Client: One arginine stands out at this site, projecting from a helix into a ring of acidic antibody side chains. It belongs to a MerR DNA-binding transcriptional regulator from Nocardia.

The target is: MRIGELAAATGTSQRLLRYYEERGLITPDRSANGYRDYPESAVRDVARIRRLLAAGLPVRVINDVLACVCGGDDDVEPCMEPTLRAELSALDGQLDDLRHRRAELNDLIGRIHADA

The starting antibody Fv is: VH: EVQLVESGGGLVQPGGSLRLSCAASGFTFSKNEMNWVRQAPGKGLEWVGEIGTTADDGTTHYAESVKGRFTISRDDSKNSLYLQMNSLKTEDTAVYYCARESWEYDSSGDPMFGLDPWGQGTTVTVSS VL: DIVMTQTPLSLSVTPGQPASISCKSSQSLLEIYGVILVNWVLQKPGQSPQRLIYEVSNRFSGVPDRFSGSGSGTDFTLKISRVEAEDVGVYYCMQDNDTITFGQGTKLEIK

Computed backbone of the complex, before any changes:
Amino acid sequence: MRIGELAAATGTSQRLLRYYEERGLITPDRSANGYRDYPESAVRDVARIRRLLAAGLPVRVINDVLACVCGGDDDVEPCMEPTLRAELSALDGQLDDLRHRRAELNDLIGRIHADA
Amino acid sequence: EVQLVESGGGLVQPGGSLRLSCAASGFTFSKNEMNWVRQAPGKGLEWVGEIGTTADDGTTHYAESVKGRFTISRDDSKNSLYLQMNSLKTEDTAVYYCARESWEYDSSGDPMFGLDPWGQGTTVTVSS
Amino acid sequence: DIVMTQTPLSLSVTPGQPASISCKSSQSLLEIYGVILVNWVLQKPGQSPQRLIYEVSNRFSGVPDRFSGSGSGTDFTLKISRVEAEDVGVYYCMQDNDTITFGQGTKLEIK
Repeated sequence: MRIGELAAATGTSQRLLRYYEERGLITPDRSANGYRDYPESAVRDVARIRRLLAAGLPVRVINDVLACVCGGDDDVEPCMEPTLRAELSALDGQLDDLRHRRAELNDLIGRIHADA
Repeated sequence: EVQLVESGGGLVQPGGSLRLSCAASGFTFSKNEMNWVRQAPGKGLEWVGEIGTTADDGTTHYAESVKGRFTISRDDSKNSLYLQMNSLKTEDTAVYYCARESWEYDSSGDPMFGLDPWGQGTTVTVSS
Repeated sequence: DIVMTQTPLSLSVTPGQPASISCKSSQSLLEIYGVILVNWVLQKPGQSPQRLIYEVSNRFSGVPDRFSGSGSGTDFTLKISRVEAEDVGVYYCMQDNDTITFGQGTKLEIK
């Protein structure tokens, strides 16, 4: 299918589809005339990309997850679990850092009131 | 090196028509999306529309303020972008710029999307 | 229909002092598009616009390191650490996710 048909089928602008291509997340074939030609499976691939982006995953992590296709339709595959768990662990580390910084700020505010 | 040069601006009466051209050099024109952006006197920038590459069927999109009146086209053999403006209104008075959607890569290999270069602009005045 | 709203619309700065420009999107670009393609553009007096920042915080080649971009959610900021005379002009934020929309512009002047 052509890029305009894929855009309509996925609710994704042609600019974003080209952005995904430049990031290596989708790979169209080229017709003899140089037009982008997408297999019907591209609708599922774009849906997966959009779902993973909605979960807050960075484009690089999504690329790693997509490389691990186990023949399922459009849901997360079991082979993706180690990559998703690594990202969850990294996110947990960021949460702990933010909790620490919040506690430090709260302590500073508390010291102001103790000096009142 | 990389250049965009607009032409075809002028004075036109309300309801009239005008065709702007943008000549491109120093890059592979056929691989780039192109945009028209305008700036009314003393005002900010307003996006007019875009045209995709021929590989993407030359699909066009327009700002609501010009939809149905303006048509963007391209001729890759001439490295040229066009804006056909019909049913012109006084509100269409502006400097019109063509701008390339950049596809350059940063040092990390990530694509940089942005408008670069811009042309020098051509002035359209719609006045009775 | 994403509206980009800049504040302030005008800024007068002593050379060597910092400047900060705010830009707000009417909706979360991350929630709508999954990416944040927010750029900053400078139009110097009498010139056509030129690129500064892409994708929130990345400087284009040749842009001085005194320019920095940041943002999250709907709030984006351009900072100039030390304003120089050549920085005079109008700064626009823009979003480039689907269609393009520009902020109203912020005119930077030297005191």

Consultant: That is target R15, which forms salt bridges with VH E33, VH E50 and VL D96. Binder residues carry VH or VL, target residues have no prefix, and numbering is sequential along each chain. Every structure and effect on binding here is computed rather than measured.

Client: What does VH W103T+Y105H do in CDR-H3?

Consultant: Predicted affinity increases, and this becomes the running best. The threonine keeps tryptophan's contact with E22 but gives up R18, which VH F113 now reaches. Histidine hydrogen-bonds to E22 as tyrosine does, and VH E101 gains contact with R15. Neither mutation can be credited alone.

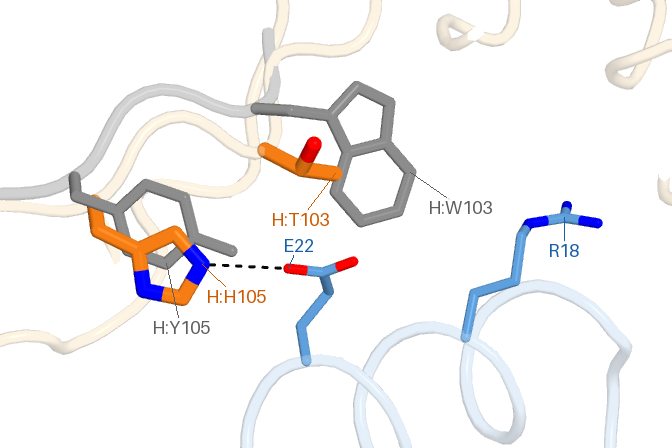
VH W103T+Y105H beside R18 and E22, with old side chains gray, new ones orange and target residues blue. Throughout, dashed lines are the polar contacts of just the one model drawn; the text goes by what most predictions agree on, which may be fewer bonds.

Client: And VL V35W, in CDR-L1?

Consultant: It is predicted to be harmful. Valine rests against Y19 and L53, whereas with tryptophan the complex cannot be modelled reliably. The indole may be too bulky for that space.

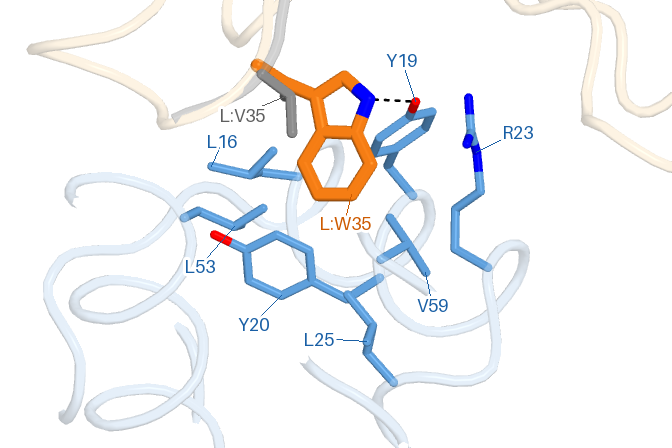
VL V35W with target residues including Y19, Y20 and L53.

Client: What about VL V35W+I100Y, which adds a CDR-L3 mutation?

- **EXERCISE DETAILS**
Where does the string "tryptophan" appear in the records above? Return every line that holds it.

- **RESULT OF THE EXERCISE**
Consultant: Predicted affinity increases, and this becomes the running best. The threonine keeps tryptophan's contact with E22 but gives up R18, which VH F113 now reaches. Histidine hydrogen-bonds to E22 as tyrosine does, and VH E101 gains contact with R15. Neither mutation can be credited alone.
Consultant: It is predicted to be harmful. Valine rests against Y19 and L53, whereas with tryptophan the complex cannot be modelled reliably. The indole may be too bulky for that space.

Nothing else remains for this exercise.